History of the Stiffkey Cockle Club
The club was formed in 1997 by a group of owners and sailors who wanted to share their sailing experiences, socialise and race together.
In 1995 George Hewitt was looking to build a well mannered recreational sailing boat in GRP. George found a boat called “Joan” in Wells harbour. She was a clinker built Cockler with lug sail rigging, he felt she might fit the bill. Underneath the layers of paint George discovered the original name “Amber”. Concurrently Harry Smith was looking for a boat to replace his crab boat. Harry seeing the plug hull of “Amber” agreed to buy the first production model, Cockle number 1 “Julia” (money never discussed). The gunter rigging design and centre plate positioning was the work of Commander Pratt (ex RN). In 1996 the prototype Stiffkey Cockle sail number 0 was tested by Dave Buckey. With her attractive lines, strong build quality and well mannered sailing characteristics she soon gathered a following of enthusiastic helms in Blakeney Harbour and further west along the coast.
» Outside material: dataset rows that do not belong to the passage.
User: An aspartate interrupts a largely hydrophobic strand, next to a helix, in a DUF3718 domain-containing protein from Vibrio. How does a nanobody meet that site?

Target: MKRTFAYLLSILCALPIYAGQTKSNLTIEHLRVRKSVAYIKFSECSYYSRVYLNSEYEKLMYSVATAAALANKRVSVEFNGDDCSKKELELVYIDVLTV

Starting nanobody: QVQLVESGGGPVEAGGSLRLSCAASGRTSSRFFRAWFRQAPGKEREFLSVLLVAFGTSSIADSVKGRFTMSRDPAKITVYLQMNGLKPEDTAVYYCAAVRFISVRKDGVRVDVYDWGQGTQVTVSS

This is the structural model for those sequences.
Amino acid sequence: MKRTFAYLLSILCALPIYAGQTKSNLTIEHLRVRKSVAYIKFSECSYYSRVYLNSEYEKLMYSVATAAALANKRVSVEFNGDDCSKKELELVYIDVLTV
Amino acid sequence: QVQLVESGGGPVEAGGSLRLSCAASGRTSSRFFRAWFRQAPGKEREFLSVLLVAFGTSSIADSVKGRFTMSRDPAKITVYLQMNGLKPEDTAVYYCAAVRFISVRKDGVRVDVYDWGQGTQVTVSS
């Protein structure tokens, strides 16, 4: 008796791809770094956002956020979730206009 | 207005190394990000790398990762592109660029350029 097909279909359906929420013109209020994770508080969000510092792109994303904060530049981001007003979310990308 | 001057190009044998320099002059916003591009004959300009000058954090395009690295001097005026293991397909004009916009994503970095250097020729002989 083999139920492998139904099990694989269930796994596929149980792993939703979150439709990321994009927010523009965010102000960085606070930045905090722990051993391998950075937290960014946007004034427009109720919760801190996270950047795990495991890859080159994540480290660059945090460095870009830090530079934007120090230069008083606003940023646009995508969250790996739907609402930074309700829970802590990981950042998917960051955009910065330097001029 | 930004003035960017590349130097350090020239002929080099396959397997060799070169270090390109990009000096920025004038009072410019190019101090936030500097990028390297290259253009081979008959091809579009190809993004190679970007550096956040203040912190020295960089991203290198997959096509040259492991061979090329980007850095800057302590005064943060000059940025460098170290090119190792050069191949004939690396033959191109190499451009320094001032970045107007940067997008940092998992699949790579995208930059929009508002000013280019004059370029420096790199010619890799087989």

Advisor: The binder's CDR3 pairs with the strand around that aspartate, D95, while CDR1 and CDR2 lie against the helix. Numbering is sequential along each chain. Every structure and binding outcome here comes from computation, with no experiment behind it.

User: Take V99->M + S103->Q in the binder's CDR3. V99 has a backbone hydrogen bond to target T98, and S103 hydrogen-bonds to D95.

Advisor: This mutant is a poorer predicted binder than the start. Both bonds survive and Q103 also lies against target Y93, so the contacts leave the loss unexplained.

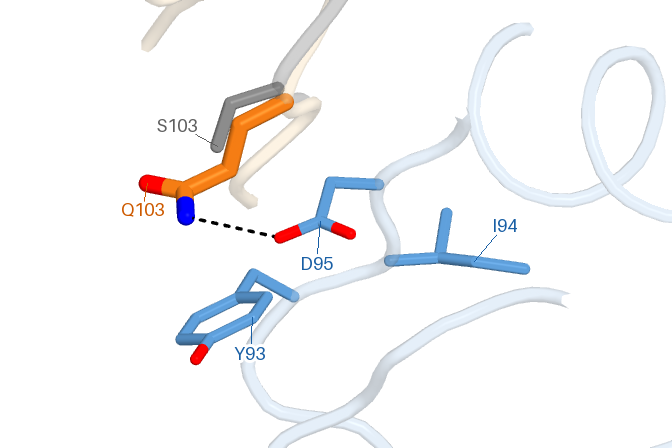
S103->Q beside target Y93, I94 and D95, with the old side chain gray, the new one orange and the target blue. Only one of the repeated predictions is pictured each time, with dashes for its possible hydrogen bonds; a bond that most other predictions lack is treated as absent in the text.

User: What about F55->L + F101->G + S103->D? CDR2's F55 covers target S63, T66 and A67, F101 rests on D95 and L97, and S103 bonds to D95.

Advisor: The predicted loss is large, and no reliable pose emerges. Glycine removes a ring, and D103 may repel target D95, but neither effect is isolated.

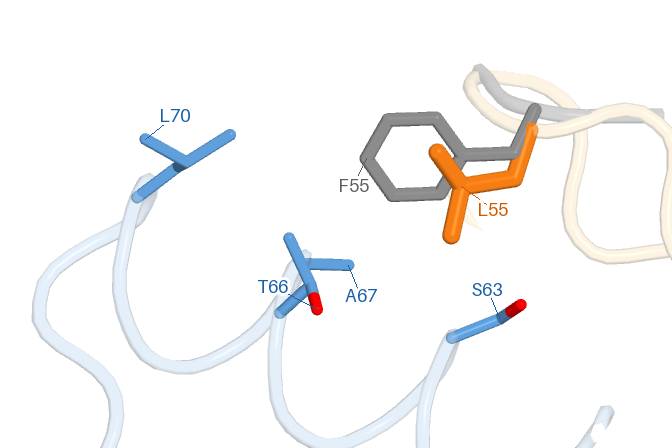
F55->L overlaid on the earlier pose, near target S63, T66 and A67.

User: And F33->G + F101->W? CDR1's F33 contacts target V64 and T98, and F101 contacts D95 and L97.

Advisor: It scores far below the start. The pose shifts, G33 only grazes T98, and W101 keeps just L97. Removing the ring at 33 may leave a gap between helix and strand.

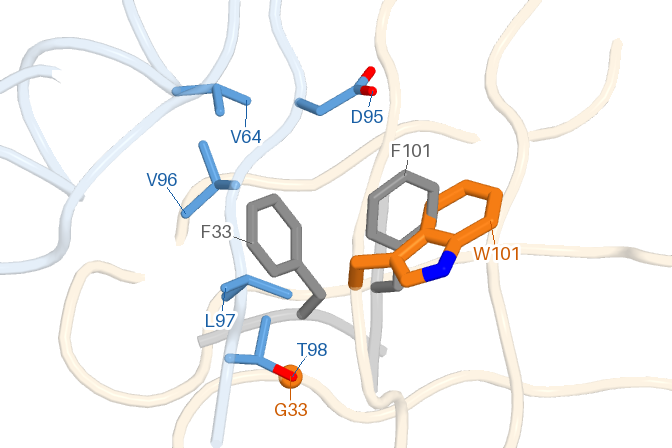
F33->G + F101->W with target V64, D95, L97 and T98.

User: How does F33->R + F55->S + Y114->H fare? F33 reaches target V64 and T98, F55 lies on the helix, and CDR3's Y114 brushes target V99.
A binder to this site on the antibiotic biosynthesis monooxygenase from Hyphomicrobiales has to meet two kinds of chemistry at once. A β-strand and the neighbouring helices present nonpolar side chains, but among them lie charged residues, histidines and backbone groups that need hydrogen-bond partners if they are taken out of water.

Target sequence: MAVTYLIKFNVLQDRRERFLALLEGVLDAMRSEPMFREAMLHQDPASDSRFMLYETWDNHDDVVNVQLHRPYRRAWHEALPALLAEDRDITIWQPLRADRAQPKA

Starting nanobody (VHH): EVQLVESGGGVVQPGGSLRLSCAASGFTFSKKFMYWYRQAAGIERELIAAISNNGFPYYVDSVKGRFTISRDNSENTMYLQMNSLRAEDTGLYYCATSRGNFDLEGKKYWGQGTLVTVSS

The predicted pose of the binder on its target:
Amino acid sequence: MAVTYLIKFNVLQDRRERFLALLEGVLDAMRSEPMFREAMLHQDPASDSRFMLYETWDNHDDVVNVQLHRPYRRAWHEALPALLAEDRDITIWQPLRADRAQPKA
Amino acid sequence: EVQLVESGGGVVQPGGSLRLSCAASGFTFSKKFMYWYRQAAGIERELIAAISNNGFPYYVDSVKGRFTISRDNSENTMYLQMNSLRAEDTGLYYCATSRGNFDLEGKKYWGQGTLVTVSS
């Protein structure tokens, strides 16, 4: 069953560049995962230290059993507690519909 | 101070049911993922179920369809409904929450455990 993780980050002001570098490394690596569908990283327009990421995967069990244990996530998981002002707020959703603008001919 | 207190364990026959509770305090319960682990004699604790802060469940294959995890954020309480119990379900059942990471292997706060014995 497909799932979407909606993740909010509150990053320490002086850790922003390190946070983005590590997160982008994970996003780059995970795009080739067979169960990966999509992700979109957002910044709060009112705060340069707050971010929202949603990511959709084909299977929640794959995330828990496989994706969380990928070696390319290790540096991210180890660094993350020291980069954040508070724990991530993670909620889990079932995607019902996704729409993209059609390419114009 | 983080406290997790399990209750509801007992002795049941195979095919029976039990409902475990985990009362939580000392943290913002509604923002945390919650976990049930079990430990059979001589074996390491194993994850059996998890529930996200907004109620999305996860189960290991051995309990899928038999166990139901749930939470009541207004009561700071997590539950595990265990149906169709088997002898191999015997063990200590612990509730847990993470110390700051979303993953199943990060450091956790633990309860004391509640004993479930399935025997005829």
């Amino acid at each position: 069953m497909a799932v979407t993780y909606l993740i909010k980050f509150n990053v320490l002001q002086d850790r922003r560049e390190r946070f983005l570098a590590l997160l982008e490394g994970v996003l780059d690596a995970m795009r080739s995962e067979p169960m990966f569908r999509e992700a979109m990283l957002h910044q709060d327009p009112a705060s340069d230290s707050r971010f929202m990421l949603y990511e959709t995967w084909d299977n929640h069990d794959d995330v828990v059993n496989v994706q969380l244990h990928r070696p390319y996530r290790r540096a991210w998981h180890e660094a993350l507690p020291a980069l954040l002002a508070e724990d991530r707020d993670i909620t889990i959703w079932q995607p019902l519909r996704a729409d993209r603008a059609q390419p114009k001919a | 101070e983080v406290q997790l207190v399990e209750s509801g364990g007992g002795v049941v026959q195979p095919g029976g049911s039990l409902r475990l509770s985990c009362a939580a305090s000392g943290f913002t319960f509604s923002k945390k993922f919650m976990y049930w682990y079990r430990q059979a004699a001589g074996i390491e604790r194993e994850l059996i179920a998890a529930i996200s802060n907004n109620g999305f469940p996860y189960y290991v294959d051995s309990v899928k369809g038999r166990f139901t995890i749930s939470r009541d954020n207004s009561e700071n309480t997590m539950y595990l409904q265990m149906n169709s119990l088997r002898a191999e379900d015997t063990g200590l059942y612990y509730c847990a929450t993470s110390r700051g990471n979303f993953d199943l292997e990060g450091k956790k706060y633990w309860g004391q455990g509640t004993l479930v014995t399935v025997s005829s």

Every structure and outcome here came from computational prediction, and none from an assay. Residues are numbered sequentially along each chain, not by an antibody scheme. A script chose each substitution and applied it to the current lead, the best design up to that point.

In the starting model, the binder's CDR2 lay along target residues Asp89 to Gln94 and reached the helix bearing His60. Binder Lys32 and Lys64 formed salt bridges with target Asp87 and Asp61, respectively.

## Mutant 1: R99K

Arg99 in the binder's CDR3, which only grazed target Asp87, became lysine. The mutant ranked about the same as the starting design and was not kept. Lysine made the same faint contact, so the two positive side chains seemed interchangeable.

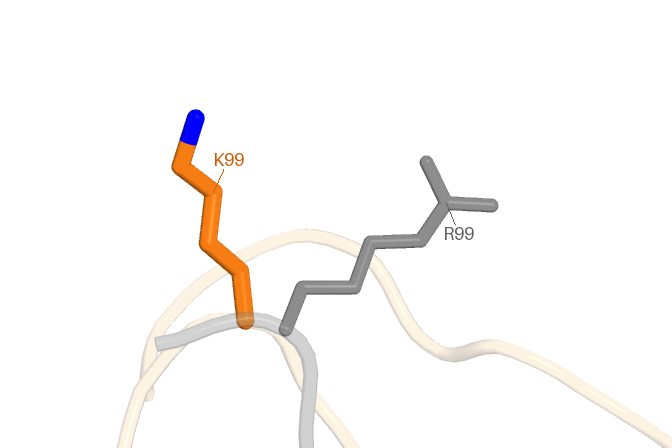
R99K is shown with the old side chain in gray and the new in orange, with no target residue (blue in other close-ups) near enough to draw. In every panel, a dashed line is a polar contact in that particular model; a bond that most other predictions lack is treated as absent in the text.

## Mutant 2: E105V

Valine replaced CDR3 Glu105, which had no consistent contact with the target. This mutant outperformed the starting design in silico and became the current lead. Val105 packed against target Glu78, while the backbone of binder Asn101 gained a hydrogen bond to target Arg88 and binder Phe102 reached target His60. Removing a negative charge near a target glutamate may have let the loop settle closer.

The first meeting of the club took place at the Blakeney Hotel on 9th November 1997. There were 14 attendees, officers were proposed and the club was formally inaugurated. Dave Buckey was appointed chairman and George Hewitt the club’s president. “Cockle Haven” was conceived and under the stewardship of Robin Combe and is now berth to 12 cockles, remaining to this day the iconic view of Morston Creek.
In 1998 the Cockle completed its stability tests and was awarded a Recreational Craft Test Certificate and Robert Rowe produced sailing instructions as required by the EU. 1998 also saw the introduction by Bob Rowe of simple racing rules and a race calendar, the “Challenger Cup Series”. Social racing was established with the first Cockle World Championships taking place on the 15th August. That year Cockles took the first three places in the Morston Regatta.
By this time some 30 boats were built and/or on order and the entertainments officer Angela Hassall started to think of venues large enough to accommodate the growing number of club members and guests. A format with a fitting out supper, BBQ and laying up supper was established and this has grown to include various other social events during the season.
1998/9 saw the development of a busy calendar of 10 races and the laying down of additional buoys to facilitate racing at the western end of Blakeney Pit. A number of club members agreed to be starters and George Hewitt provided the safety/committee/starter’s boat. That year there were a total of 38 starters involved in the races.
In 2001 the Admiral’s plate was gifted by Admiral Marine and subsequently presented annually. 2002 heralded the development of a race committee under the chairmanship of Bob Rowe. Dennis Pell and Charles and Yvonne Tyndall made up the initial racing committee. The Cockle came to national attention with an article in Watercraft entitled “Discover the Stiffkey Cockle”.
In 2004 an anemometer was proposed to commemorate Captain Bob Rowe and this was erected by the National Trust in 2009 and repaired and re-sited in 2015.
Moorings have become ever more precious with boats moored on “cockle haven”, on mud moorings in the creek, in the pit just to the east and north of Morston Creek “the Cockle moorings”. The club remains indebted to the National Trust, The Blakeney Harbour Association, George Hewitt and Jason Bean for their continued support in maintaining our harbour, facilities and boats.
The fleet has steadily increased from 6 built in 1996 to 54 built or ordered by 2000, and by 2002 this number had risen to 85. Demand outstripped the production of some 6 or 7 boats per year. The 116th boat (sail number 115) was launched in time for the start of the 2011 season. In 2013 the club produced a brochure describing the merits of the craft.
The majority of boats sail out of Morston but others sail from Burnham Overy, Brancaster and Wells and some have moved even farther afield.
Membership has grown year on year with a full social and racing calendar. Social racing has evolved with invitations to other clubs such as Brancaster and Blakeney.